French winemaker and influencer

Julien Miquel AIWS is a French YouTuber and winemaker, best known for making word pronunciation videos on his channel, with over 61,000 uploads as of July 2026.

==Early life and career==
Originally from France, Julien Miquel started learning English in school at age 10. He has lived and worked in Spain and Italy and speaks fluent Spanish, Italian and French. Miquel’s passion for languages began in childhood and continued during his career as a winemaker. He studied biology at University of Toulouse before graduating in 2004 from the French winemaking college Faculté d’Oenologie de Bordeaux. Miquel had an international flying winemaker career from 2004 to 2009, bringing him to some of the most famous wine estates in the world including Château Margaux in Bordeaux region, Château St Jean in Sonoma County, Caiarossa in Tuscany, and Campo Eliseo in Spain with famous winemaker Michel Rolland. For 6 years, he was the Team Leader for Wine-Searcher.

In 2015, the website founded by Julien Miquel was awarded 2015 Best New Wine Blog by the Wine Bloggers Conference. That same year, Miquel was ranked among the top ten most influential people in the world of wine on the internet and social media, according to the website Klout. After making his first YouTube videos on pronunciation in 2019, which focused initially on names of wines such as Cabernet Sauvignon and Pinot Noir as well as less-known geographic designations such as Gevrey-Chambertin and Châteauneuf-du-Pape, Miquel went on to produce thousands of videos about food, brands, vocabulary, and various expressions.
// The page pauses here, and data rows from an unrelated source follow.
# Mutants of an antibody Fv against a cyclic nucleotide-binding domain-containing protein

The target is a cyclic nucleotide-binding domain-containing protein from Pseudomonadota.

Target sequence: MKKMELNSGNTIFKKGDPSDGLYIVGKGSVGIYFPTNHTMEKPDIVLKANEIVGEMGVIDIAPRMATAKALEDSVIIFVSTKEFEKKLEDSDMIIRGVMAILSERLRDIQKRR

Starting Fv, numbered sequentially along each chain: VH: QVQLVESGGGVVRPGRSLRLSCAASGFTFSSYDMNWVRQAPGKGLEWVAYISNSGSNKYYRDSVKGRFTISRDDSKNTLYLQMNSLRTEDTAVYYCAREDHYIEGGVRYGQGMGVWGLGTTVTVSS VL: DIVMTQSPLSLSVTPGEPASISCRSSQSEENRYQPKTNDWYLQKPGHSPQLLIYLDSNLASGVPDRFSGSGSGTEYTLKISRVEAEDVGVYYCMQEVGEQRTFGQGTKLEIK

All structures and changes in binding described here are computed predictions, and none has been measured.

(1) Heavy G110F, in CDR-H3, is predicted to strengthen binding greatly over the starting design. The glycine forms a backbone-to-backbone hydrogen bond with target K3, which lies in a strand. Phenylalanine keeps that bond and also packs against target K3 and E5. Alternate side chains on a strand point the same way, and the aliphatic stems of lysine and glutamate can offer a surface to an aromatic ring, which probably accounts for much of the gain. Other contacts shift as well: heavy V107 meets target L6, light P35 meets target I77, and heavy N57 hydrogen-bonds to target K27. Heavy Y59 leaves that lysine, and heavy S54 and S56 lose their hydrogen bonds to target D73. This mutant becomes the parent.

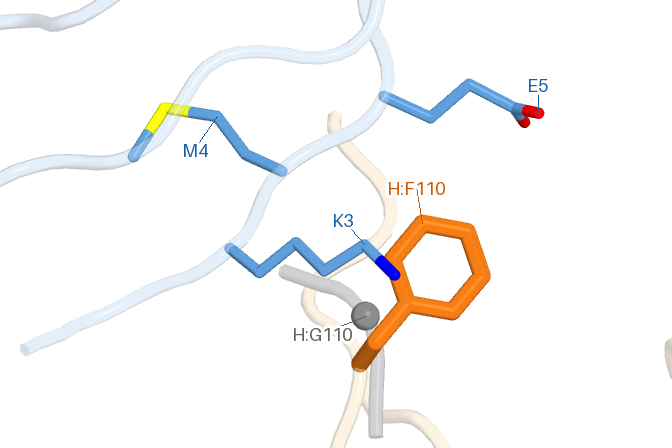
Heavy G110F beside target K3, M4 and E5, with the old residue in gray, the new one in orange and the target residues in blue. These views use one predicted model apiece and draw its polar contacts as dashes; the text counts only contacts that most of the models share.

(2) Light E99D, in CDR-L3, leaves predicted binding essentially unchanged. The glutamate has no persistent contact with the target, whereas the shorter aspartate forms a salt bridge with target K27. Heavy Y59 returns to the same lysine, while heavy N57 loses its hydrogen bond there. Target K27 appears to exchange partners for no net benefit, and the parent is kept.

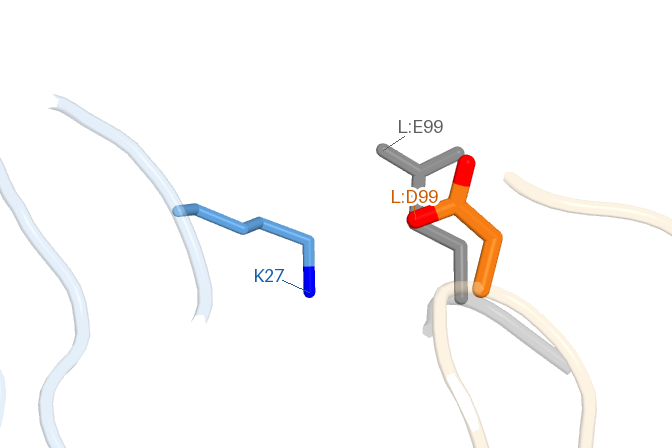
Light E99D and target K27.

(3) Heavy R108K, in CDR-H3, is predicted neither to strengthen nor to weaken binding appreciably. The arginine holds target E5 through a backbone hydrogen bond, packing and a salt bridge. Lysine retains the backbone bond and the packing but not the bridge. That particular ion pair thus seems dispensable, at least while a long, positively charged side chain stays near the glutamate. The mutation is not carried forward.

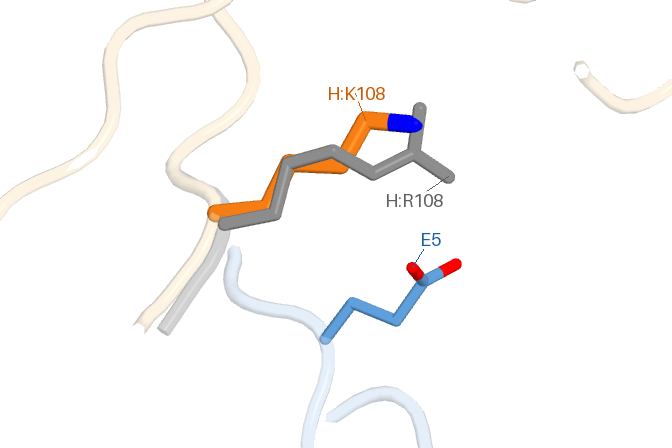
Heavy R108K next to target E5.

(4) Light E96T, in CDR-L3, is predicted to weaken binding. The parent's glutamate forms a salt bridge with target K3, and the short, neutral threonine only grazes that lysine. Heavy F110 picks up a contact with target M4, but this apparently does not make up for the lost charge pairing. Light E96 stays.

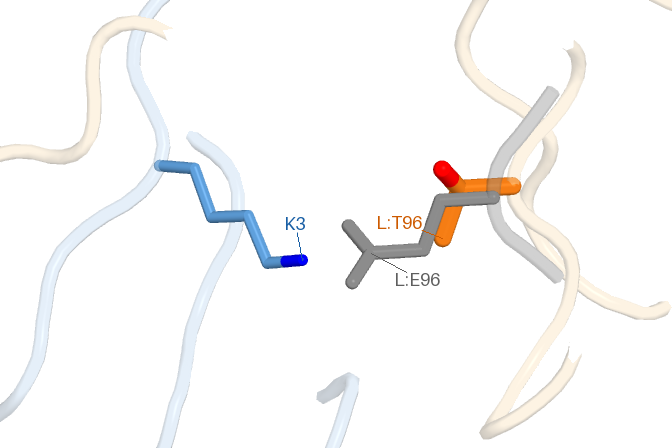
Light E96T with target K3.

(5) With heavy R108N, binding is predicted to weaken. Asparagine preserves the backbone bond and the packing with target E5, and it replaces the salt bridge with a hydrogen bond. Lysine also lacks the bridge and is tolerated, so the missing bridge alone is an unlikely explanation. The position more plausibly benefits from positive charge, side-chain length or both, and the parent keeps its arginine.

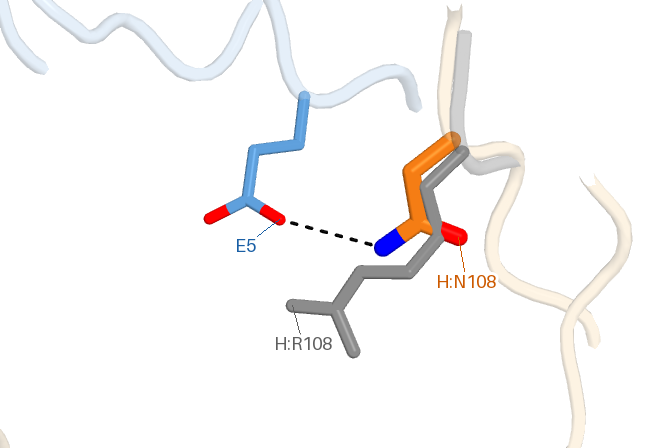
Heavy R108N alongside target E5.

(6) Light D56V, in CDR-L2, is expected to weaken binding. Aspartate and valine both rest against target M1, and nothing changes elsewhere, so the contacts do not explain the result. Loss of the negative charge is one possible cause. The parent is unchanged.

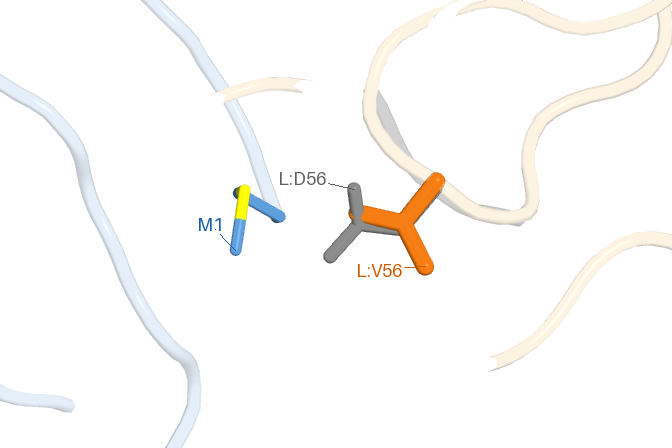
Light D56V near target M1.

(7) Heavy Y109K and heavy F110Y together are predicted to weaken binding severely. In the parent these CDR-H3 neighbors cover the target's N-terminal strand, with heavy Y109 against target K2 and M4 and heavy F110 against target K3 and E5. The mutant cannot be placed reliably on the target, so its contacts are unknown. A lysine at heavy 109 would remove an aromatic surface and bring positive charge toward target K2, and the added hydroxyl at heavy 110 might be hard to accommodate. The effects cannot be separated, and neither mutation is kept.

Some of his most popular and viewed videos count with millions of views on YouTube with the most searched-for topics including French and Italian fashion brands such as Louis Vuitton or Givenchy, as well as food and dish names like “croissant,” “Gnocchi,” or “Paella.” In his videos, Miquel explains which syllable to emphasize and points out any potential differences between American and British English, especially around words of foreign origin. Miquel claims to teach listeners the safest bet—the most common pronunciation of the word or various possible alternatives—rather than the definitive pronunciation. His videos are particularly popular in the United States, the UK, and India.